Please retype exactly, and with nothing added, the lines of the material from the one with "Arginine 31 to asparagine near" through the final one.
★ ★ ★ ★ ★ ★ ★
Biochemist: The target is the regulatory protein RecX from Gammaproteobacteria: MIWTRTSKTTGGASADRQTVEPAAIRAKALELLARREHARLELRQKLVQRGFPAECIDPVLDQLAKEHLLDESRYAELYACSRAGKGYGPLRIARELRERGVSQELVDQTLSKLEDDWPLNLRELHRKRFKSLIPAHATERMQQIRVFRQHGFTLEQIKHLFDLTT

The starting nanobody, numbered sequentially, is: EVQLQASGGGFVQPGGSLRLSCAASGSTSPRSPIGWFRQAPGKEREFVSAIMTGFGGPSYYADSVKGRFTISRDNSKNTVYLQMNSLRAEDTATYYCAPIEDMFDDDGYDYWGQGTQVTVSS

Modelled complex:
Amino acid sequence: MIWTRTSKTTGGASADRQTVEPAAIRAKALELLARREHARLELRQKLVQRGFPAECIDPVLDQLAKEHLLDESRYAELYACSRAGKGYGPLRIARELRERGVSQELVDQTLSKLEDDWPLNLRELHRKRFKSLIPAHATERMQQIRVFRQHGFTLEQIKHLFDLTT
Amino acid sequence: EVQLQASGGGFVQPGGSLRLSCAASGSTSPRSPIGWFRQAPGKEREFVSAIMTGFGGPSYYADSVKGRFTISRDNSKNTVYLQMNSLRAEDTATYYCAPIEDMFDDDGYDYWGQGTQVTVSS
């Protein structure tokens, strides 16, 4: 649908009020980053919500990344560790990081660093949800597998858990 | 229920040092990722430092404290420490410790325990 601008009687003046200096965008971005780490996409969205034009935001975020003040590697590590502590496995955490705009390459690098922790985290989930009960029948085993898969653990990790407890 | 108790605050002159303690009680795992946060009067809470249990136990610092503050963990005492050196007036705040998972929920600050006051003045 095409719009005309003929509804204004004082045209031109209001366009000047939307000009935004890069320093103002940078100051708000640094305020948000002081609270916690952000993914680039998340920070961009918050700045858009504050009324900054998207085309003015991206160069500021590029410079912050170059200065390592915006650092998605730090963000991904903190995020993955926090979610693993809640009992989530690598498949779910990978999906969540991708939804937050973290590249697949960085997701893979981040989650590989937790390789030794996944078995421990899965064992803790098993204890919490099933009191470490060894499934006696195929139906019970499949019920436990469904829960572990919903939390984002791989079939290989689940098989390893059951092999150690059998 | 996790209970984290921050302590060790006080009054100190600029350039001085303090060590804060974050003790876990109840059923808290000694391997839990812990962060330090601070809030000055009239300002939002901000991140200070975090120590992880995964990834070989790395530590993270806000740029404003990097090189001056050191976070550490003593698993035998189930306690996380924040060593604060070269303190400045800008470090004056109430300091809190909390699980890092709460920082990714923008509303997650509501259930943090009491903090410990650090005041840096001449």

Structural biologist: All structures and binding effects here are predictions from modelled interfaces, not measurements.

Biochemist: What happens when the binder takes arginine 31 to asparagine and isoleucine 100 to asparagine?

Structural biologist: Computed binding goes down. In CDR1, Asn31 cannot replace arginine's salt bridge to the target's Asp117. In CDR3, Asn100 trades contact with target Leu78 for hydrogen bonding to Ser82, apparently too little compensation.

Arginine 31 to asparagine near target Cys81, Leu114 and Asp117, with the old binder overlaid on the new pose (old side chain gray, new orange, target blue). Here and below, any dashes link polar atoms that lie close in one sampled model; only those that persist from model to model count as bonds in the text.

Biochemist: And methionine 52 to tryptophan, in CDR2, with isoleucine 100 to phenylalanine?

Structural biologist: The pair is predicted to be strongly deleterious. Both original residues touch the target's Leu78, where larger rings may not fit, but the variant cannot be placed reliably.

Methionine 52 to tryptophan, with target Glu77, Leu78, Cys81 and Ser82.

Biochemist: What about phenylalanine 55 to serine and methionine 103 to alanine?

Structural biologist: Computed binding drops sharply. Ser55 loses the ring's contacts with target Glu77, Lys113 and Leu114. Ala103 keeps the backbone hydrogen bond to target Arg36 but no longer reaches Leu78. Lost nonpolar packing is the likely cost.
★ ★ ★ ★ ★ ★ ★
* FINISHED TASK *
Arginine 31 to asparagine near target Cys81, Leu114 and Asp117, with the old binder overlaid on the new pose (old side chain gray, new orange, target blue). Here and below, any dashes link polar atoms that lie close in one sampled model; only those that persist from model to model count as bonds in the text.

Biochemist: And methionine 52 to tryptophan, in CDR2, with isoleucine 100 to phenylalanine?

Structural biologist: The pair is predicted to be strongly deleterious. Both original residues touch the target's Leu78, where larger rings may not fit, but the variant cannot be placed reliably.

Methionine 52 to tryptophan, with target Glu77, Leu78, Cys81 and Ser82.

Biochemist: What about phenylalanine 55 to serine and methionine 103 to alanine?

Structural biologist: Computed binding drops sharply. Ser55 loses the ring's contacts with target Glu77, Lys113 and Leu114. Ala103 keeps the backbone hydrogen bond to target Arg36 but no longer reaches Leu78. Lost nonpolar packing is the likely cost.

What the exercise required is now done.